Stored data

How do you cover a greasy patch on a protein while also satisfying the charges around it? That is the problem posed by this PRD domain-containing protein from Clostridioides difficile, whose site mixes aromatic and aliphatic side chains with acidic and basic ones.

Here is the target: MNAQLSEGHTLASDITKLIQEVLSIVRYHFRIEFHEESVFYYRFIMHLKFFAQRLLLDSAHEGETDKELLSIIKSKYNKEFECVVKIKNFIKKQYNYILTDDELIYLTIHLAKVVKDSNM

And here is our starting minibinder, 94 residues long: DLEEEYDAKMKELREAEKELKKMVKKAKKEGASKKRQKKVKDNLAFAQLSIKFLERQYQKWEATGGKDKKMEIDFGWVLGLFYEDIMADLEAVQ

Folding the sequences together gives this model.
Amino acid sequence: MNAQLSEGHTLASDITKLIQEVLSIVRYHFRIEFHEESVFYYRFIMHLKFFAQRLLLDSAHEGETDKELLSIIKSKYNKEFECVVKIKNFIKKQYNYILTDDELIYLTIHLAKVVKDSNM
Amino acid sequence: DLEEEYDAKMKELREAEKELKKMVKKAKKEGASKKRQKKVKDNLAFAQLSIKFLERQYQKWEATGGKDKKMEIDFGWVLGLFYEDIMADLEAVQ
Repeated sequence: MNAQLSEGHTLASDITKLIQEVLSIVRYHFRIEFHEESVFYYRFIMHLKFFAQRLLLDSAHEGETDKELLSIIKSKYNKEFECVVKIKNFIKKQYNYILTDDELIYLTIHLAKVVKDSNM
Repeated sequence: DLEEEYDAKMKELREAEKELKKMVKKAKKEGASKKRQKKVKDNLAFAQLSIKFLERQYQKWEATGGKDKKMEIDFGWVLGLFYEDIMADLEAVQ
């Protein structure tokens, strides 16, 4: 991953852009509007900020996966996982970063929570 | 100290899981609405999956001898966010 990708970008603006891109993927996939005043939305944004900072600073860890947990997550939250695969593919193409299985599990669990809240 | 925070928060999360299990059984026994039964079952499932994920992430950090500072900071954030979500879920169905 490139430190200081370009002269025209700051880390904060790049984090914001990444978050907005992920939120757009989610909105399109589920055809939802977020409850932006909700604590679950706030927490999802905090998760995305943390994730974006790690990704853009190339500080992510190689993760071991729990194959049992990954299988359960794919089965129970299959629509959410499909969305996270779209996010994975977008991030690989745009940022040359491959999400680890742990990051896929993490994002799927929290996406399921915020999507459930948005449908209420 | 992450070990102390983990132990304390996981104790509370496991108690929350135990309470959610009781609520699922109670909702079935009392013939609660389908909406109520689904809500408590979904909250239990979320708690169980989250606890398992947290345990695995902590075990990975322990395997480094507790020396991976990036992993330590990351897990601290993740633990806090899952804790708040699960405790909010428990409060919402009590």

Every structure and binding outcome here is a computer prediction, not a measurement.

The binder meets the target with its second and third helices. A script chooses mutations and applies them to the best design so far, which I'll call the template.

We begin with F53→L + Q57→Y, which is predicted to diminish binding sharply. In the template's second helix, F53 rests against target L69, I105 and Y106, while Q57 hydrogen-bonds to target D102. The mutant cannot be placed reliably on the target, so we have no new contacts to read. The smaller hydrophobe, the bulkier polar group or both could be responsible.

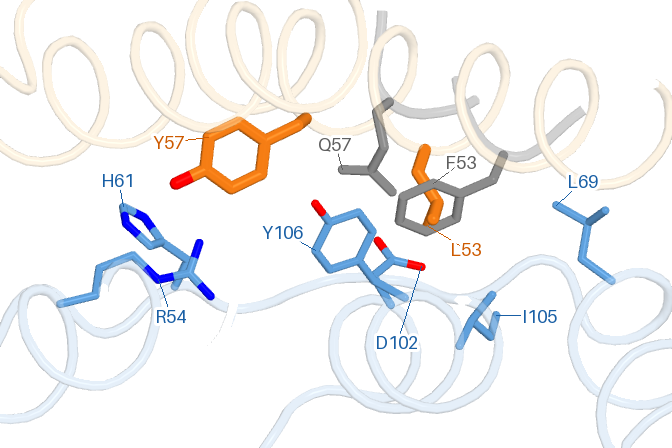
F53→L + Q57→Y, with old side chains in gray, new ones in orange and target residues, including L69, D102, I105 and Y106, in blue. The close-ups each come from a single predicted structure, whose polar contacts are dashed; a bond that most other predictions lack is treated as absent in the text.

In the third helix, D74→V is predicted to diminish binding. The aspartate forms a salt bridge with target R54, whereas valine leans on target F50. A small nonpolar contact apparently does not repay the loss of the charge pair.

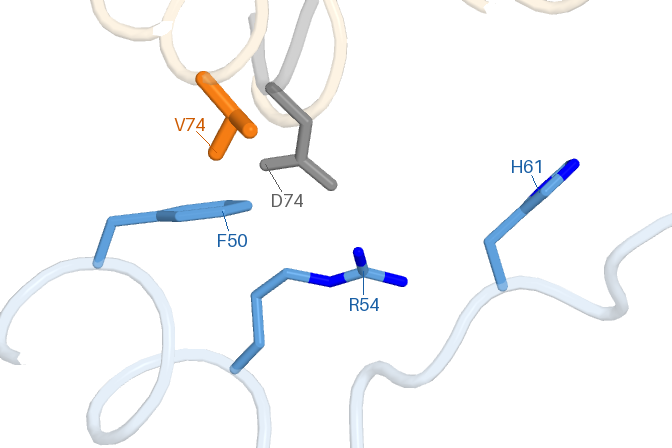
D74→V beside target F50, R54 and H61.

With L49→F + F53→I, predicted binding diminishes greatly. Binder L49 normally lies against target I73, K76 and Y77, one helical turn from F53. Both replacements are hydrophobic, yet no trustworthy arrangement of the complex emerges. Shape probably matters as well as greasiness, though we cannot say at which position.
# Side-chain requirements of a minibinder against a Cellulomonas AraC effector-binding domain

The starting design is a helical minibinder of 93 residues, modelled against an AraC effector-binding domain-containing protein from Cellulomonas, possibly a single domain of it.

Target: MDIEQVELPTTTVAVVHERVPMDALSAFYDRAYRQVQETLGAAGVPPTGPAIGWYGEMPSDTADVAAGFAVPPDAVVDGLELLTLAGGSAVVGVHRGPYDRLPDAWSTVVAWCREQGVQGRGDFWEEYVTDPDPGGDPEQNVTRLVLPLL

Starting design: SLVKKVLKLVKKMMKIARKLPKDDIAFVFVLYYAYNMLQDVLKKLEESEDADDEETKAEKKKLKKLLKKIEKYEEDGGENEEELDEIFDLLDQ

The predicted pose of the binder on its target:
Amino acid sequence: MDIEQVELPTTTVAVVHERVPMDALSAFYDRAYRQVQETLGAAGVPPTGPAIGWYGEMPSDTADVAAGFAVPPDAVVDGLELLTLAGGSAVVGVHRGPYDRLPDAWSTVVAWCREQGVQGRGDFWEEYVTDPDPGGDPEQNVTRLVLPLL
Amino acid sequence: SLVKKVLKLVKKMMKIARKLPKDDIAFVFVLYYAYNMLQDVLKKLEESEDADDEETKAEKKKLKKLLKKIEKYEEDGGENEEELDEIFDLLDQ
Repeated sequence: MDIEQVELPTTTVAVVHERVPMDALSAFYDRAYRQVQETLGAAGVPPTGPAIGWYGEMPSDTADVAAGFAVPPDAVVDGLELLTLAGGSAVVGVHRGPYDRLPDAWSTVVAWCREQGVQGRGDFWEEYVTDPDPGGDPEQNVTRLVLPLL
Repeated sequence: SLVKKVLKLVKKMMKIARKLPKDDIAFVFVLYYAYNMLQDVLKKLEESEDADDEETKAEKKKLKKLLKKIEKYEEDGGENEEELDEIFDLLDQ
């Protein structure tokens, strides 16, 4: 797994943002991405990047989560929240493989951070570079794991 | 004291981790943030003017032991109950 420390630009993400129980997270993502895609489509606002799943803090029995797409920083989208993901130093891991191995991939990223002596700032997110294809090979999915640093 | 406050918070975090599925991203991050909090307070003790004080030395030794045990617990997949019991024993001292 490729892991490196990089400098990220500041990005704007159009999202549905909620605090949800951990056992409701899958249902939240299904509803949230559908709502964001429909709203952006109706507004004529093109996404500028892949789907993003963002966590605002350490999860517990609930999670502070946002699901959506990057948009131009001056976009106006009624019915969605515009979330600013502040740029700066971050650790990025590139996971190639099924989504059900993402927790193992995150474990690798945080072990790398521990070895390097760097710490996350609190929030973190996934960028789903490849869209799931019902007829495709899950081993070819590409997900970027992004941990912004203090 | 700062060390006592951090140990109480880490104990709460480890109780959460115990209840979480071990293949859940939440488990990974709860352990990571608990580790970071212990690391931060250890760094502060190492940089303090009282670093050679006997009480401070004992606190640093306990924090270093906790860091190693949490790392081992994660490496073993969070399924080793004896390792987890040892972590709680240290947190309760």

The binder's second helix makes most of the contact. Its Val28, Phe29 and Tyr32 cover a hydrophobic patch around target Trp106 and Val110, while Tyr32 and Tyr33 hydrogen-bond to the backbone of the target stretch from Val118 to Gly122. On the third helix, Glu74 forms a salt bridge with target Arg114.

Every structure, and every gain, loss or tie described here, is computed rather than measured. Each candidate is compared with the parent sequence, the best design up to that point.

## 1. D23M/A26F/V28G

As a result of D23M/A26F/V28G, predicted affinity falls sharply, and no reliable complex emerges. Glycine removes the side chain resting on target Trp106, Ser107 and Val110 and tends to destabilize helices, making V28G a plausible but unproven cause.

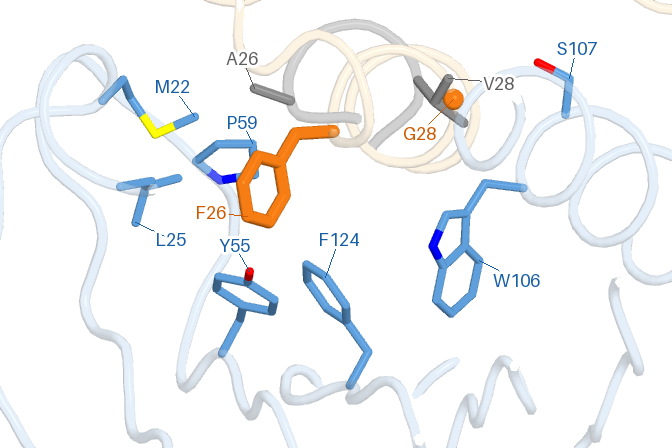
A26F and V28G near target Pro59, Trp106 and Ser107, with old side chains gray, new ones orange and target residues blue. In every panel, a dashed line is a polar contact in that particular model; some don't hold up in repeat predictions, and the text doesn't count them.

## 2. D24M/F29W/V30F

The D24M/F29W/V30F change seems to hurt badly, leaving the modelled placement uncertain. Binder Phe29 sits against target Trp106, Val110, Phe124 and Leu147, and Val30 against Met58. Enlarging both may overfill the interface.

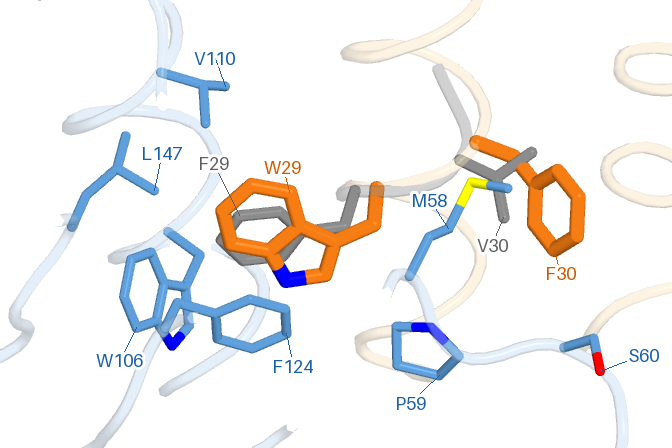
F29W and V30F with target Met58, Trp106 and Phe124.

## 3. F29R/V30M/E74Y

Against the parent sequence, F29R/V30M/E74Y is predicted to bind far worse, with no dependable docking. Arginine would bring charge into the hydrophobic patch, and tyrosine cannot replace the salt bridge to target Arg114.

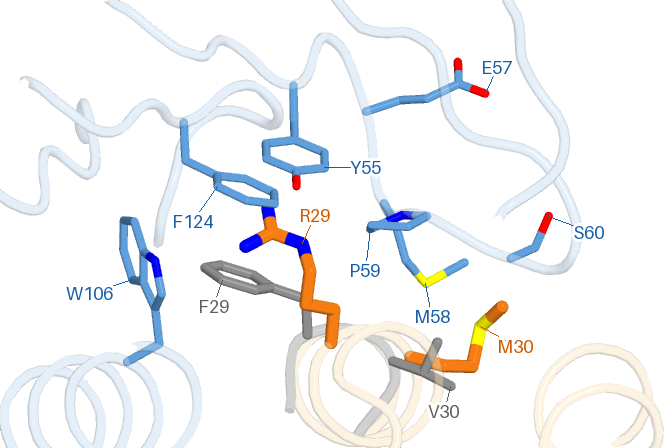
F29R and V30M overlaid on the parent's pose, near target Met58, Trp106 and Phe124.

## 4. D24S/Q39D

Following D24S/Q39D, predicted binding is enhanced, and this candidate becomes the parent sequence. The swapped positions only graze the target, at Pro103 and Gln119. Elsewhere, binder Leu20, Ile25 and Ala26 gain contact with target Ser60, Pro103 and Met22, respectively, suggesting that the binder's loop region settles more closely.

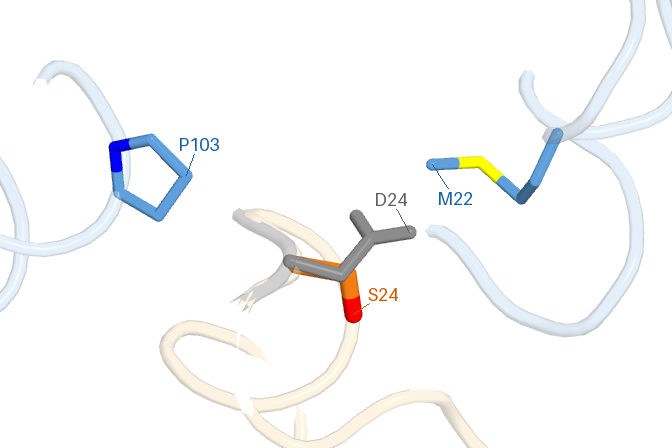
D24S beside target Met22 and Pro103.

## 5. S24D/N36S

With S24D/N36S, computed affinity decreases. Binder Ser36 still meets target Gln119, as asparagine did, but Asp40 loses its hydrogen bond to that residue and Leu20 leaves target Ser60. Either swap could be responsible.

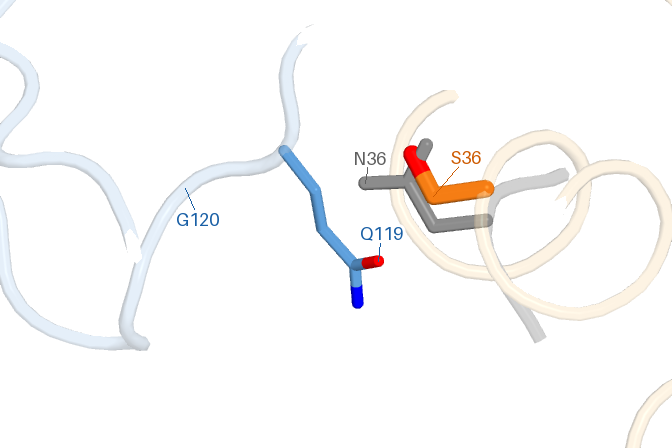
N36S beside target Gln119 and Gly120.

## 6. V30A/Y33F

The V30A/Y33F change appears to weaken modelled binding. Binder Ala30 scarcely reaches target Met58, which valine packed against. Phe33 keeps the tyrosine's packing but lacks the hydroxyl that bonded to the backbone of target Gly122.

Task instructions:
All lines above from the one containing "A26F and V28G" up to and including the one containing "## 3. F29R/V30M/E74Y" are to be set down exactly, and nothing else. Leave images out.

The answer:
A26F and V28G near target Pro59, Trp106 and Ser107, with old side chains gray, new ones orange and target residues blue. In every panel, a dashed line is a polar contact in that particular model; some don't hold up in repeat predictions, and the text doesn't count them.

## 2. D24M/F29W/V30F

The D24M/F29W/V30F change seems to hurt badly, leaving the modelled placement uncertain. Binder Phe29 sits against target Trp106, Val110, Phe124 and Leu147, and Val30 against Met58. Enlarging both may overfill the interface.

F29W and V30F with target Met58, Trp106 and Phe124.

## 3. F29R/V30M/E74Y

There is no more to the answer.